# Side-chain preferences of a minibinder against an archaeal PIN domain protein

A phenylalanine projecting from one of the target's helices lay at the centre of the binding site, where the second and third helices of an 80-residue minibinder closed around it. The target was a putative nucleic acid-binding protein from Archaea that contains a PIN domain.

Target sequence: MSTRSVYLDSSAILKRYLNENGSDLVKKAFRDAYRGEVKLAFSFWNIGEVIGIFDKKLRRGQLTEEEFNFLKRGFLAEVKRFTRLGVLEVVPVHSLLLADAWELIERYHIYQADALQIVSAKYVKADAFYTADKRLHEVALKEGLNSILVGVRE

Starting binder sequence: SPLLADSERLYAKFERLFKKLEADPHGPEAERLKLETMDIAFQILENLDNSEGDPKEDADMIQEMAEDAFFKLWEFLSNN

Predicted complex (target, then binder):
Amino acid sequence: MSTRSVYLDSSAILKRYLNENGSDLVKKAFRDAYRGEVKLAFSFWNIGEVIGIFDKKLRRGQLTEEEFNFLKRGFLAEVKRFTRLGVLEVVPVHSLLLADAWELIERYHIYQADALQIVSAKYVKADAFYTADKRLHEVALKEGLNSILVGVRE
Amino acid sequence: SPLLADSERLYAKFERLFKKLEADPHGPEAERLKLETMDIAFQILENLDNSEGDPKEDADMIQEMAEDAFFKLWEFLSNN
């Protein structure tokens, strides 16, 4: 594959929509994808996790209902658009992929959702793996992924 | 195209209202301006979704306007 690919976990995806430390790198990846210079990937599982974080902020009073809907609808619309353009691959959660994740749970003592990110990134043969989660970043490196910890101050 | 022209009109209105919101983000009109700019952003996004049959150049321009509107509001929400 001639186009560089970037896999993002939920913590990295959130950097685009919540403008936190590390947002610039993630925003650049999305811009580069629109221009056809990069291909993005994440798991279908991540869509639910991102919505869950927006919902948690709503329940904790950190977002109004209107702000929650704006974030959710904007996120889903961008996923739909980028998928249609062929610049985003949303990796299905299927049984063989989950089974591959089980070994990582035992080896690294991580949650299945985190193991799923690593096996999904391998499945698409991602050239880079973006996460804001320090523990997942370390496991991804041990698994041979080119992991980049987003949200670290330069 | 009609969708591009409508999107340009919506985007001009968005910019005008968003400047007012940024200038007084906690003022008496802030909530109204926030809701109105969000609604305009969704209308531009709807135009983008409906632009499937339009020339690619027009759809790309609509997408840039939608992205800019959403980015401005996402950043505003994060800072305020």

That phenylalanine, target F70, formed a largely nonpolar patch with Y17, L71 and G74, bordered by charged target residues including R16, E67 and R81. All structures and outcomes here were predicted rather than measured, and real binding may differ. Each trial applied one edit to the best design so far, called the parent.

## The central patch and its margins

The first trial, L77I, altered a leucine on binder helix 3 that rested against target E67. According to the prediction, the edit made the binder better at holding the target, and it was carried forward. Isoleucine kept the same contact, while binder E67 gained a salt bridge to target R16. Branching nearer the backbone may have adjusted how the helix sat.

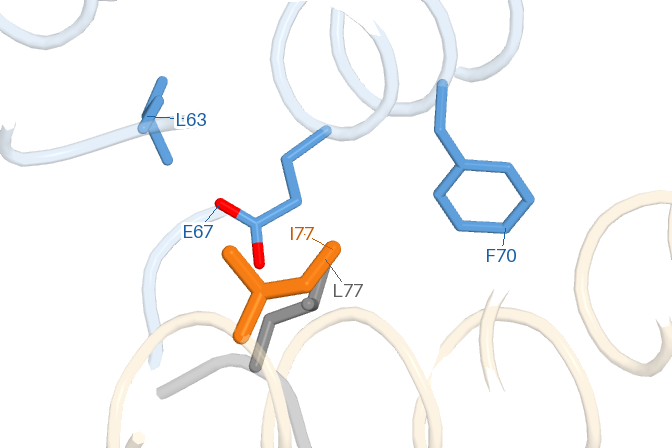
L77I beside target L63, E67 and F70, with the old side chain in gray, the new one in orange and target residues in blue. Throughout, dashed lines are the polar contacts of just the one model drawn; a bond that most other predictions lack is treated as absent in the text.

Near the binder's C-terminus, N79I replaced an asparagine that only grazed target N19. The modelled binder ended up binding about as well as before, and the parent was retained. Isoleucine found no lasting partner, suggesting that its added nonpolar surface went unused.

------------

Problem details: Give the number of lines in the data that contain "chain", with no other words.

Response to the exercise: 2